Peterson: They looked like they were having a great time during their visits to the States, appearing on TV and at concerts. Grossman says that what you saw then was what they were truly like…
Grossman: Everything you just said about them being fun and having a joy about them was absolutely true. There’s a saying by Emerson that I love, “Stop talking. Who you are speaks so loudly I can hardly hear what you’re saying.” They were like that. They were fun. You know, Ringo saw the book and he said, “My god, I didn’t think these would still exist after all this time, and it brings back all the liveliness and fun of what it was like.” And that’s what they were like. You know, when I was photographing them, the clothes they wore were not costumes. That was what they wore. That was who they were. They weren’t dressing up for other people, they were dressing up for themselves.
Peterson: Grossman liked all the Beatles, but he says he was closest to George Harrison, who impressed the photographer with his intelligence and insight…
Grossman: I was listening earlier in the year to a tape I have I made at George’s house, we were just talking. And he’s talking about philosophy and life and I marveled because I had a college education and here’s this guy a couple years younger than me telling me things that were just so ahead of me philosophically.
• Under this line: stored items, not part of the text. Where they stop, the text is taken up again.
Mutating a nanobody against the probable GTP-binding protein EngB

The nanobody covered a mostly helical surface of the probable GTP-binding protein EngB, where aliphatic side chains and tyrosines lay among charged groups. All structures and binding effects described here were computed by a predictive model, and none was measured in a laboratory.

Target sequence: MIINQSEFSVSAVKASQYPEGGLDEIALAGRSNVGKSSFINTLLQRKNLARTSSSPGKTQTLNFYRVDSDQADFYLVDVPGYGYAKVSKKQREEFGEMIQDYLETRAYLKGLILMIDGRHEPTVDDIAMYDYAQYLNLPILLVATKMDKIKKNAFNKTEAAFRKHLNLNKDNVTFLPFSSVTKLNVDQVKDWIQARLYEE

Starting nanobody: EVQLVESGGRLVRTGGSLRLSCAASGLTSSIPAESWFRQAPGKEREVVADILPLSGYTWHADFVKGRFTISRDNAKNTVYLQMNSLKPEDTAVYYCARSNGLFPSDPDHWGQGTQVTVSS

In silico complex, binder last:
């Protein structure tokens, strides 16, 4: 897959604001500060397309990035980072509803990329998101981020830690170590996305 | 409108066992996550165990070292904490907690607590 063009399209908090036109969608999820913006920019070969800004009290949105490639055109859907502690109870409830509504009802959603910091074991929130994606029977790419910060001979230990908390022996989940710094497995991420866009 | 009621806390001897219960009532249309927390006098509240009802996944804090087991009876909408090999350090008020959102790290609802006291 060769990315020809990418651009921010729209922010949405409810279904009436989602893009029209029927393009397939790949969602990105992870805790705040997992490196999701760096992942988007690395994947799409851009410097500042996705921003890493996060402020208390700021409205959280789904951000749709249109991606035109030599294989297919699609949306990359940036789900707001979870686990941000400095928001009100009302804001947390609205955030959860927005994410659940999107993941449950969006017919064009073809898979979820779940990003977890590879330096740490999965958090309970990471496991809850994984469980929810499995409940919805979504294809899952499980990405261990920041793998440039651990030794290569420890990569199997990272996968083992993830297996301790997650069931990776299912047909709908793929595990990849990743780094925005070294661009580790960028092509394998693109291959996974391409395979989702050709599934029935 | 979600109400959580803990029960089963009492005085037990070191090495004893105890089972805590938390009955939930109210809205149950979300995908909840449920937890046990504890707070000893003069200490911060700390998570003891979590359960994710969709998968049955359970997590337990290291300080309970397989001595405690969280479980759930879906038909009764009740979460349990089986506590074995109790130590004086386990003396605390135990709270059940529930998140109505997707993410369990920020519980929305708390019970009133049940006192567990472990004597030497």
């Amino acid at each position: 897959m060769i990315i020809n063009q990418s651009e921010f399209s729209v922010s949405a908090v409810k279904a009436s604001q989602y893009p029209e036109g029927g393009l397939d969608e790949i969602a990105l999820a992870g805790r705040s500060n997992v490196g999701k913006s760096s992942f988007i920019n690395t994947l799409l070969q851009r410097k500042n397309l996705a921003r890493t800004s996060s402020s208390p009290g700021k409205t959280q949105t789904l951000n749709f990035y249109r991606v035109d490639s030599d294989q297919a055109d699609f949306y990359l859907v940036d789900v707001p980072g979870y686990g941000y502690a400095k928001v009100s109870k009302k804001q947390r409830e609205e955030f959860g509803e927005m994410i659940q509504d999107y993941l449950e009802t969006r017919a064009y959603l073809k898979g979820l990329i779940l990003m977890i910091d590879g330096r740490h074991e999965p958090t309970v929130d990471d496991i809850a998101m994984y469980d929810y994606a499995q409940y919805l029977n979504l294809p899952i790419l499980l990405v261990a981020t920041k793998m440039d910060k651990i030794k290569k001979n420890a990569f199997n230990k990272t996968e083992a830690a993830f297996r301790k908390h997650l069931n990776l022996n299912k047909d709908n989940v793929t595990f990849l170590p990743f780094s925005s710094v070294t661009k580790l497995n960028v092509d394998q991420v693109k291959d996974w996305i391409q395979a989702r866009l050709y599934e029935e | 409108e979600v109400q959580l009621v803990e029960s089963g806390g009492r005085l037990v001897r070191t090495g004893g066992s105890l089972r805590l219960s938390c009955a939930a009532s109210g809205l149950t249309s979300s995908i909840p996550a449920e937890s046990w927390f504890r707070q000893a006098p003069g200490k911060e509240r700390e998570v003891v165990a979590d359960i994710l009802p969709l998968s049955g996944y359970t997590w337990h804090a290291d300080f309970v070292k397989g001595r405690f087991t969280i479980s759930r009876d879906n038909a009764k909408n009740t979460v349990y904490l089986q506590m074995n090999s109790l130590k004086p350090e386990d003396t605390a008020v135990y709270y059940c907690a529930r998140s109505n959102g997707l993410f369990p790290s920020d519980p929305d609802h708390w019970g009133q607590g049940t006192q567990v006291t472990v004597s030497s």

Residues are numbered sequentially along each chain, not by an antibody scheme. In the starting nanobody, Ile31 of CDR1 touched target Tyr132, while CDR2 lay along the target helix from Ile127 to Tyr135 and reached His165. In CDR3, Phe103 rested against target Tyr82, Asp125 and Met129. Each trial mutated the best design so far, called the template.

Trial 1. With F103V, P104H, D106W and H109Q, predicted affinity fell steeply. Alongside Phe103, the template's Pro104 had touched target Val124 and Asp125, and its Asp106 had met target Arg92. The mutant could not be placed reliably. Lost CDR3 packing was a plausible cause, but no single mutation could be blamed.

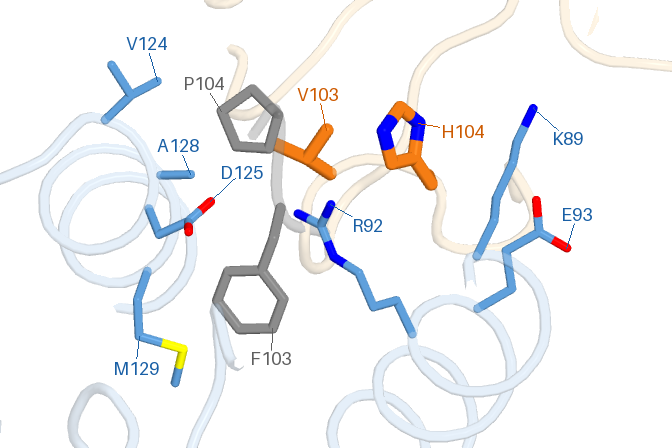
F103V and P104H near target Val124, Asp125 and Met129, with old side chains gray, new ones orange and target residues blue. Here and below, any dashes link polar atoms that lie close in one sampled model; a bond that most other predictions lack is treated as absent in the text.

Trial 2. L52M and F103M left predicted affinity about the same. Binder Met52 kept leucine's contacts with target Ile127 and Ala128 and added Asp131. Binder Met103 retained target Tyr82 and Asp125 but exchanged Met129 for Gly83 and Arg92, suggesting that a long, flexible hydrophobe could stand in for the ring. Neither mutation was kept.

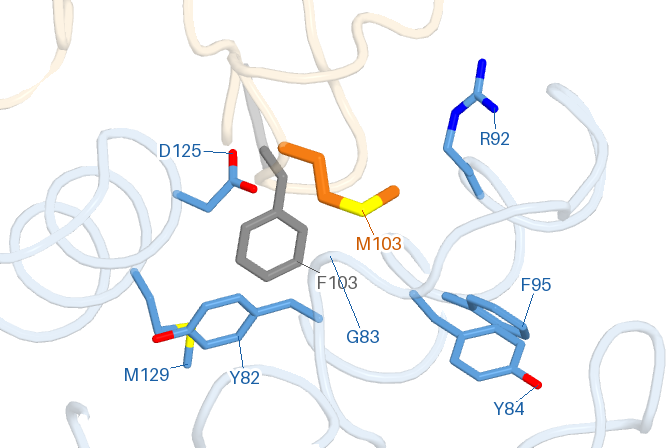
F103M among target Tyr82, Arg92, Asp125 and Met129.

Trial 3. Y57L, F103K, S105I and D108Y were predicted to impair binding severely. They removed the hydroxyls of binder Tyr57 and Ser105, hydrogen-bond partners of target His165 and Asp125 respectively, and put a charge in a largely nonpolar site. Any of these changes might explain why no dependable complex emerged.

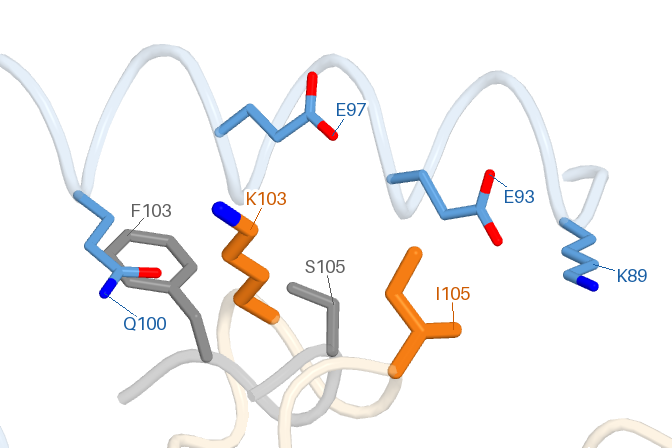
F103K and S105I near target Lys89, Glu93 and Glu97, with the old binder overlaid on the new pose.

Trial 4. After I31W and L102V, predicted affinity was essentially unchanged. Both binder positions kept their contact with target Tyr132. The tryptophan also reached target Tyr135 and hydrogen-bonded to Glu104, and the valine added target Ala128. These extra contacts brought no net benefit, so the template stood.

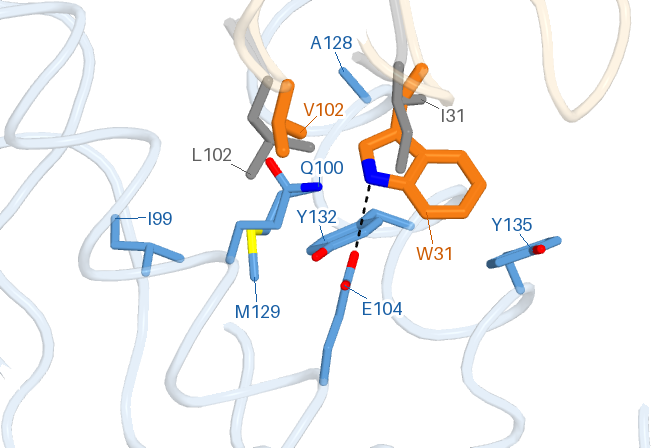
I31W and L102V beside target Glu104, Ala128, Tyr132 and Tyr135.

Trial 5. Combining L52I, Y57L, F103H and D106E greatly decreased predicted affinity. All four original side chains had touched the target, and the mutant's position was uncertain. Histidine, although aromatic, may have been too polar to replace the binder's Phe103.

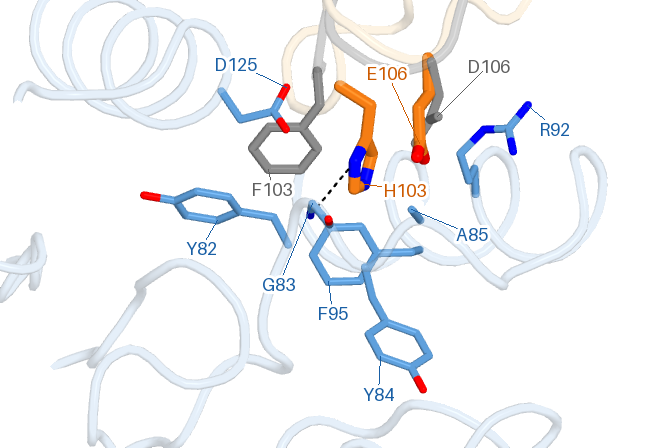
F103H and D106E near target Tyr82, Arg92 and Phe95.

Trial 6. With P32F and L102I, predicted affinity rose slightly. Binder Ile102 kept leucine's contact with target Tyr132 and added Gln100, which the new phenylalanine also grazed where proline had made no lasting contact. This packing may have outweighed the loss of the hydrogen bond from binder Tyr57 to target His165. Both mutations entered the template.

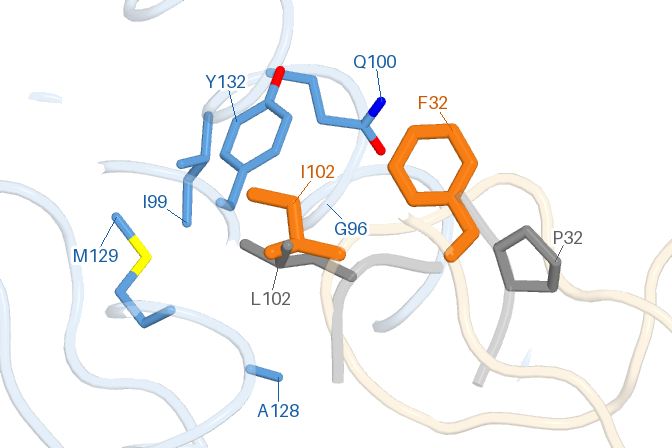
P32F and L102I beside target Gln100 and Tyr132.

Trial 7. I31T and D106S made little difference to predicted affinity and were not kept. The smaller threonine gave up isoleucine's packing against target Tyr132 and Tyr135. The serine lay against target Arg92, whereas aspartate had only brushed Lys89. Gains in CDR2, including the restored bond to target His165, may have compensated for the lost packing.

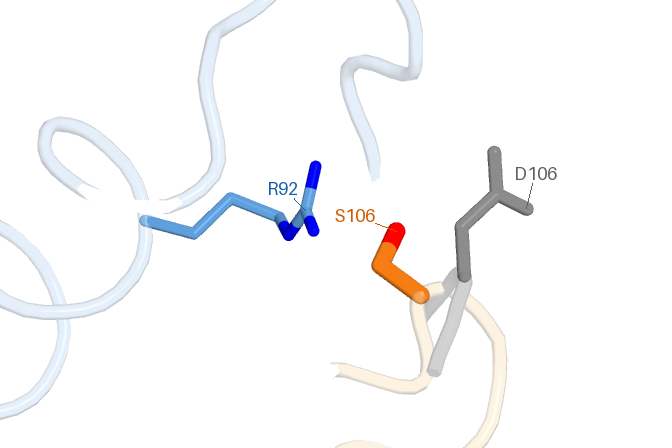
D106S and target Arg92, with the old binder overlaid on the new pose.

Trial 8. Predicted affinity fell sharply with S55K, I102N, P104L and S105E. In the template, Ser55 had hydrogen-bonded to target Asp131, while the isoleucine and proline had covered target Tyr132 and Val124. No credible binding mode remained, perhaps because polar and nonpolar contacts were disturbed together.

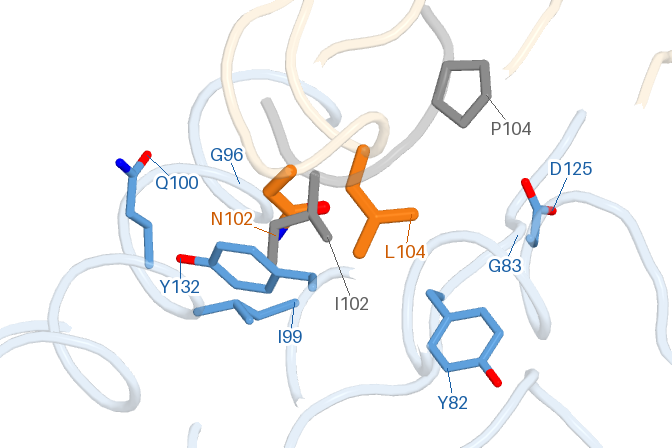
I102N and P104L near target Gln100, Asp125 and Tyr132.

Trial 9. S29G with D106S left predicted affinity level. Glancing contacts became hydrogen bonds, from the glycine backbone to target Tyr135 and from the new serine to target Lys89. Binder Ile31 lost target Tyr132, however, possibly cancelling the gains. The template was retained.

Incidentally, he said to me on the tape, he said, “Who knows how long this is going to last, Henry?” Well, it’s lasted, hasn’t it?
Peterson: The Beatles were millionaires many times over, but Grossman says it didn’t seem to go to their heads. It did, however, help them make memorable music together and individually…
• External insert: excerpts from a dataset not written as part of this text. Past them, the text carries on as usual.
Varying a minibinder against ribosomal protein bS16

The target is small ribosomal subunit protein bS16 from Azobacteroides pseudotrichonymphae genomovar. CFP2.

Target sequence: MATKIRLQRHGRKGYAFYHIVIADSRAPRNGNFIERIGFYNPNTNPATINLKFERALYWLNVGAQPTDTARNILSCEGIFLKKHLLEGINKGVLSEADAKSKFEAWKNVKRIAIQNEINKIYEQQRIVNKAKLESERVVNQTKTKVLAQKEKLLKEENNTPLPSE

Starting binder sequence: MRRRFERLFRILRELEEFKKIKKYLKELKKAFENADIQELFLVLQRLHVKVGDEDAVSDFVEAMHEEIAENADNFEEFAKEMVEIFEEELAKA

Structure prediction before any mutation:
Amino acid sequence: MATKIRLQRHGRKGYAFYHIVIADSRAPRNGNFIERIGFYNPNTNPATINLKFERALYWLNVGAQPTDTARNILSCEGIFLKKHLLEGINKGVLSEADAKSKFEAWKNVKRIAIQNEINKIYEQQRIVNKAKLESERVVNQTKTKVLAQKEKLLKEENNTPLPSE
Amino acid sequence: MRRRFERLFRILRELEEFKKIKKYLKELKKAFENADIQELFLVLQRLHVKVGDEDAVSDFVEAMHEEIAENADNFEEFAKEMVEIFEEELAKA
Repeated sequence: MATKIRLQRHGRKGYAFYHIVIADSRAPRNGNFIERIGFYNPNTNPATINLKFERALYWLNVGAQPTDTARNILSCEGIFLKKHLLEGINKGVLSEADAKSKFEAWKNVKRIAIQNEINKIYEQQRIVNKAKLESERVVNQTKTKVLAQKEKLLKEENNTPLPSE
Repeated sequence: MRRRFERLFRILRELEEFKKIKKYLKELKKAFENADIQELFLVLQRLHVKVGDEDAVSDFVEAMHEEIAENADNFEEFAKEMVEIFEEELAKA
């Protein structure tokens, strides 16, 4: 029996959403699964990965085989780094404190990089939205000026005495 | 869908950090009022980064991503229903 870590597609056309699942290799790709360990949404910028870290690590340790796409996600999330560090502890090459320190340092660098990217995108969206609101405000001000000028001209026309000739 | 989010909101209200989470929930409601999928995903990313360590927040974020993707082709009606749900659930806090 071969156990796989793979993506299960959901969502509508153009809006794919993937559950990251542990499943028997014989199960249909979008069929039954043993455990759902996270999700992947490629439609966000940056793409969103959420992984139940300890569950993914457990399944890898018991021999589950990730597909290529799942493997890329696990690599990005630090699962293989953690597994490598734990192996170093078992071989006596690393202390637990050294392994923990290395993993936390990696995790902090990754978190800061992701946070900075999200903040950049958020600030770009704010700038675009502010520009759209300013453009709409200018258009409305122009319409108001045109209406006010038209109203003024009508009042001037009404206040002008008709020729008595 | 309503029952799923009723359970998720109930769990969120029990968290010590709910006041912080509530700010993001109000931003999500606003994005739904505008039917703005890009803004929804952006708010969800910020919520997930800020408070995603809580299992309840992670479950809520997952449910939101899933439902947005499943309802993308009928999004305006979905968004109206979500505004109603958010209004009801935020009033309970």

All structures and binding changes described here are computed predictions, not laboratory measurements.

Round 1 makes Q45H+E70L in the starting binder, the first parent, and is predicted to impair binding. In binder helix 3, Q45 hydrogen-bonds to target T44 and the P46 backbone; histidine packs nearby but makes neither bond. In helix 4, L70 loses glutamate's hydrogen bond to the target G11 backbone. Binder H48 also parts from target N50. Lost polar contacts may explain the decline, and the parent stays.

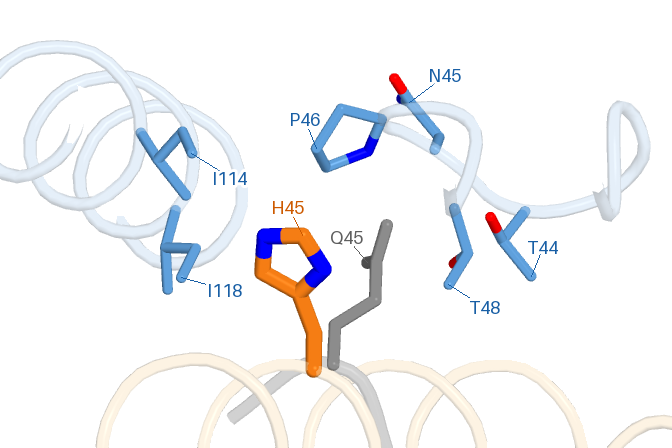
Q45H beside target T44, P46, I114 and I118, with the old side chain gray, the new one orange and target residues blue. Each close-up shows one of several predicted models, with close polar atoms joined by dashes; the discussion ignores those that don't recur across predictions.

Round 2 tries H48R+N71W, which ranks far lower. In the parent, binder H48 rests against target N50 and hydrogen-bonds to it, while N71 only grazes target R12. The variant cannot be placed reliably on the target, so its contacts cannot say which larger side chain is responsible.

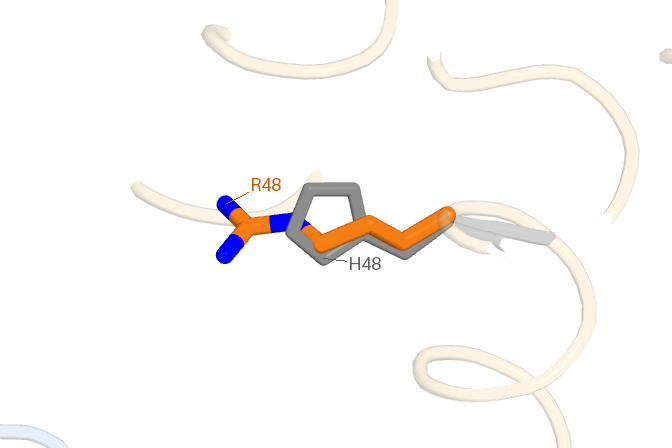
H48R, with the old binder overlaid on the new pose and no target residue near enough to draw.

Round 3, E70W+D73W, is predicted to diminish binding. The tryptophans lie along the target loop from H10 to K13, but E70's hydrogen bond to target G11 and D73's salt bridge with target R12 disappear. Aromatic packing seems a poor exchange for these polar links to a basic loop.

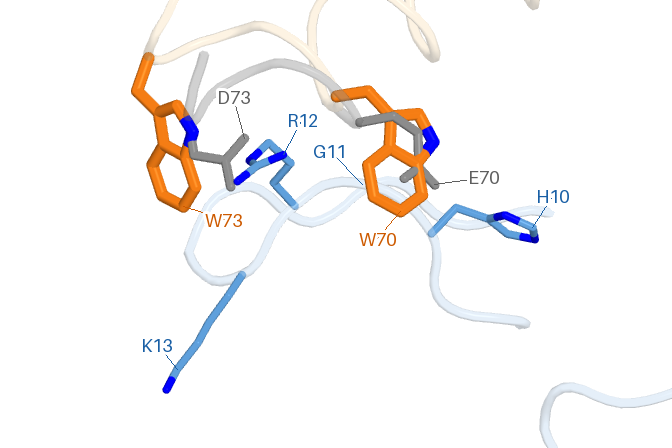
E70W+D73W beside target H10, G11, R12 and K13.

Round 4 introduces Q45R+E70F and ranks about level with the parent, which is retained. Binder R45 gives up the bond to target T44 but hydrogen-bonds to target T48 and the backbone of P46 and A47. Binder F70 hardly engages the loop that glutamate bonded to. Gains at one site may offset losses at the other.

Grossman: I went over to George’s house once and there was this sitar on the wall. I didn’t know what it was. I thought it was a decoration. I said, “George, what is that?” He reached up, took it down and started tuning it, and he said “It’s a sitar, but I can’t find anybody to teach me how to play it.” I looked at him and I said, “George, you make a lot of money,” and he smiled. And I said, “George, you could probably afford to find the best sitar teacher in India and bring him here to teach you how to play.” And that year or the following year he went to India instead. That enabled him. The money was an enabler. I was at Ringo’s house and I walked in and there was music playing and I said, “My gosh, Ringo, that’s great sound. What kind of speakers are they?” He said, “I don’t know, Henry. I just like the sound.” So that’s the kind of thing. They were enabled by their success and by the money, and they used it. I mean, John was recording on his own when he was killed. Who was paying for all that recording? He had the money to pay for it. I don’t know who was paying for it but money, later, was not a problem.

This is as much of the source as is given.